Seventeen U.S. states hit new highs in their seven-day averages of coronavirus cases on Monday, and eight of them reached new records again by Tuesday afternoon. Overall, 40 states have seen a week-to-week increase in infections. Health experts are worried the upward trends could mean an even greater surge in the months to come. The weather will soon be colder, the air will be drier and people will be spending extra time indoors where the virus is more likely to spread. Anthony S. Fauci, the federal government's top infectious-disease expert, called the rising numbers “the worst possible thing that could happen as we get into the cooler months.”

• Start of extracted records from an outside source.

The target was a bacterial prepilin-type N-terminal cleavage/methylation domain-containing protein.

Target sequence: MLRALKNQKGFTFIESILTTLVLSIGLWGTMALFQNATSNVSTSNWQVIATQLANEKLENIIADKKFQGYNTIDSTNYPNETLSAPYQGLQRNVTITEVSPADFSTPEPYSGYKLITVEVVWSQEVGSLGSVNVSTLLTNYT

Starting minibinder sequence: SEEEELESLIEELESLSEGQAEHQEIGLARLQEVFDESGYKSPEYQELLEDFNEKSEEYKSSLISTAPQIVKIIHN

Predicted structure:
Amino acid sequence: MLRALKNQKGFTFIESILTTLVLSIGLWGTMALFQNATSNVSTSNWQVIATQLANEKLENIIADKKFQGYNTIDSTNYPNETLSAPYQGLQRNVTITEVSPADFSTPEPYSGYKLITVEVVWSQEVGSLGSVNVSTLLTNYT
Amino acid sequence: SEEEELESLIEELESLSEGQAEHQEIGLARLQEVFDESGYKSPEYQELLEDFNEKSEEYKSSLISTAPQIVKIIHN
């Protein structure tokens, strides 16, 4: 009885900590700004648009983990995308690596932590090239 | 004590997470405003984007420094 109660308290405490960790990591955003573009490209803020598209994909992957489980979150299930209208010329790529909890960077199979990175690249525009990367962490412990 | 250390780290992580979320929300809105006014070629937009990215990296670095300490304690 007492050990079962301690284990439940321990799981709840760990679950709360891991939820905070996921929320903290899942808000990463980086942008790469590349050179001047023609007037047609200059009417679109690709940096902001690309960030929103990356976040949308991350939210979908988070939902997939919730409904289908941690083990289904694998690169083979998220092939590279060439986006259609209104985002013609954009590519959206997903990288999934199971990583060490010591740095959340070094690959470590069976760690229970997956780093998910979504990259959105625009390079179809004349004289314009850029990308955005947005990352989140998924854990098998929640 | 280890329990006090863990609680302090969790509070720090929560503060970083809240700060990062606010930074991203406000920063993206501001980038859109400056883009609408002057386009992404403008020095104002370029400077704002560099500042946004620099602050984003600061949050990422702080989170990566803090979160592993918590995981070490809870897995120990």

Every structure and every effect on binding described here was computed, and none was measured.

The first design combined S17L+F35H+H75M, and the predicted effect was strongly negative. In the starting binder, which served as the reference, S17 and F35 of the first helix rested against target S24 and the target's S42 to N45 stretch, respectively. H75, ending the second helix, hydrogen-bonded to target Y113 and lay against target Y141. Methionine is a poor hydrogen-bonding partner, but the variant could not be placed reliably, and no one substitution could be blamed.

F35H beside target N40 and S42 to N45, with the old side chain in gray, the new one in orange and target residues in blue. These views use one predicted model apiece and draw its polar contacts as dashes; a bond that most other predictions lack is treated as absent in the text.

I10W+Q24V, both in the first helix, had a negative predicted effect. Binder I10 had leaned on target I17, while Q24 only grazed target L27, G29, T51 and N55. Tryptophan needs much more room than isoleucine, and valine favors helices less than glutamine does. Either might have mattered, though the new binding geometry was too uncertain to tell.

Allowing the coronavirus to spread unchecked in an attempt to reach herd immunity is “simply unethical,” the head of the World Health Organization said on Monday, noting it would mean “unnecessary infections, suffering and death.” But the idea, which the NIH chief calls “dangerous” and “fringe,” has found an audience inside the White House and at least one state capitol, appalling top scientists.
Scientists have a powerful new tool to track the spread of the coronavirus: its own genetic code. Experts say “genomic epidemiology,” which can give researchers and health officials valuable glimpses into how the disease is coursing through society, is yet another tool the U.S. has failed to implement in its fight against the pandemic. Read about how it works (with helpful, interactive graphics) here.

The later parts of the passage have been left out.